ENTRIES SUPPLIED below:

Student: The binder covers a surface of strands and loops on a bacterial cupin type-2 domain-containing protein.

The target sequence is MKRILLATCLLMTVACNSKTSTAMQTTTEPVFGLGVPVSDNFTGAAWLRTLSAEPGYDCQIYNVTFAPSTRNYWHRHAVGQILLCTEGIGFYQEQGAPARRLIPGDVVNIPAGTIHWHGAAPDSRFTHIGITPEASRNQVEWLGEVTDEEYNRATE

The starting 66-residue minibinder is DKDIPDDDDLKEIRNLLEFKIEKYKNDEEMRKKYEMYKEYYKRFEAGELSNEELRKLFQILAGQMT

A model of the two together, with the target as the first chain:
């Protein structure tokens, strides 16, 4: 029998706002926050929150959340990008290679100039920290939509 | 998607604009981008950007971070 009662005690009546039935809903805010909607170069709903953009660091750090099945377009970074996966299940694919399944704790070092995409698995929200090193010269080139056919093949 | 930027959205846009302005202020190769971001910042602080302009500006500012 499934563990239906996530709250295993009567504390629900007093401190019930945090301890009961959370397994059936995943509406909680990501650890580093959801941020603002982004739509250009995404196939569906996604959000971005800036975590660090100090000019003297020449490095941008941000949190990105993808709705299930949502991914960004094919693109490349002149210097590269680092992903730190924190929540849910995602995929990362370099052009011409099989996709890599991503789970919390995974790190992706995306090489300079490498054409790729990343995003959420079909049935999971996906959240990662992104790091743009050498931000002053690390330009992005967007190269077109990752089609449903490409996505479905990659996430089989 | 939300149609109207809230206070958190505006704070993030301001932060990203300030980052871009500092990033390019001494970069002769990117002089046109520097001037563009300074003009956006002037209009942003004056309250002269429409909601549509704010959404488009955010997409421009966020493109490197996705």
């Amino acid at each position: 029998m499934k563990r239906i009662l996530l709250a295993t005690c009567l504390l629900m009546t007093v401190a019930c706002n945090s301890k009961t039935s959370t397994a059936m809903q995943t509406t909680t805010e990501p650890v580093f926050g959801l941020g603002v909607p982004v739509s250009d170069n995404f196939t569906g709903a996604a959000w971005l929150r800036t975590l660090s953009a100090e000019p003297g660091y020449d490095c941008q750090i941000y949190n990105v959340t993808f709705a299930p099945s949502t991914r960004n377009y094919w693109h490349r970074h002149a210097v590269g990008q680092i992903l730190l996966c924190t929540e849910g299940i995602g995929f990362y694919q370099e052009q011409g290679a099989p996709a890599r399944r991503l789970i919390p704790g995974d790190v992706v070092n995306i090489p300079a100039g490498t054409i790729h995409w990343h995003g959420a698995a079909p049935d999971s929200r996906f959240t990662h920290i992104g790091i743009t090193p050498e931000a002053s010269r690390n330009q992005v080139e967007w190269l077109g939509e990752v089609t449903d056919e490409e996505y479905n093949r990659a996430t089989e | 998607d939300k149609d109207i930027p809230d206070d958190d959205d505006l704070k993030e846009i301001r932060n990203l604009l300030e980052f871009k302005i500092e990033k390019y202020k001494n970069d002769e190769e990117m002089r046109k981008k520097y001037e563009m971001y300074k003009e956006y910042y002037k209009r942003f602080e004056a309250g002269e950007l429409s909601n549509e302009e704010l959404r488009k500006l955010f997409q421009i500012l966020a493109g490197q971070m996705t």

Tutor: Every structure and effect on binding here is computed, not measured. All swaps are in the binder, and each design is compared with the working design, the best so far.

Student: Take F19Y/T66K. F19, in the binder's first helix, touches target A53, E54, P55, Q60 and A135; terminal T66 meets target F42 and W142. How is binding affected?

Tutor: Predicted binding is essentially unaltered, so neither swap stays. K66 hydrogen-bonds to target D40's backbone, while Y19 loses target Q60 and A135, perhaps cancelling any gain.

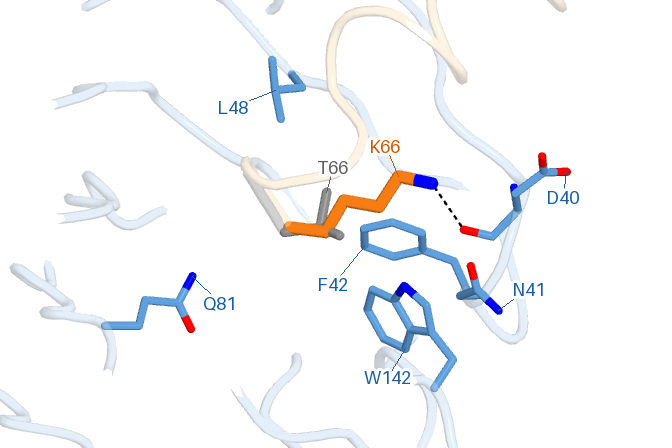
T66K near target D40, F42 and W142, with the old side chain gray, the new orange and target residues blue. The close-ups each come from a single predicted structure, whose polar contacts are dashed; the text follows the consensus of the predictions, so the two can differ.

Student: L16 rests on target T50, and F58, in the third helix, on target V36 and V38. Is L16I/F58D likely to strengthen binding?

End of ENTRIES SUPPLIED.

# [EXERCISE BRIEF]
Output, please, only the lines running from the start of the entries through the line that contains "structure tokens, strides", including both of those lines.

# [RESULT OF THIS TASK]
Student: The binder covers a surface of strands and loops on a bacterial cupin type-2 domain-containing protein.

The target sequence is MKRILLATCLLMTVACNSKTSTAMQTTTEPVFGLGVPVSDNFTGAAWLRTLSAEPGYDCQIYNVTFAPSTRNYWHRHAVGQILLCTEGIGFYQEQGAPARRLIPGDVVNIPAGTIHWHGAAPDSRFTHIGITPEASRNQVEWLGEVTDEEYNRATE

The starting 66-residue minibinder is DKDIPDDDDLKEIRNLLEFKIEKYKNDEEMRKKYEMYKEYYKRFEAGELSNEELRKLFQILAGQMT

A model of the two together, with the target as the first chain:
């Protein structure tokens, strides 16, 4: 029998706002926050929150959340990008290679100039920290939509 | 998607604009981008950007971070 009662005690009546039935809903805010909607170069709903953009660091750090099945377009970074996966299940694919399944704790070092995409698995929200090193010269080139056919093949 | 930027959205846009302005202020190769971001910042602080302009500006500012 499934563990239906996530709250295993009567504390629900007093401190019930945090301890009961959370397994059936995943509406909680990501650890580093959801941020603002982004739509250009995404196939569906996604959000971005800036975590660090100090000019003297020449490095941008941000949190990105993808709705299930949502991914960004094919693109490349002149210097590269680092992903730190924190929540849910995602995929990362370099052009011409099989996709890599991503789970919390995974790190992706995306090489300079490498054409790729990343995003959420079909049935999971996906959240990662992104790091743009050498931000002053690390330009992005967007190269077109990752089609449903490409996505479905990659996430089989 | 939300149609109207809230206070958190505006704070993030301001932060990203300030980052871009500092990033390019001494970069002769990117002089046109520097001037563009300074003009956006002037209009942003004056309250002269429409909601549509704010959404488009955010997409421009966020493109490197996705």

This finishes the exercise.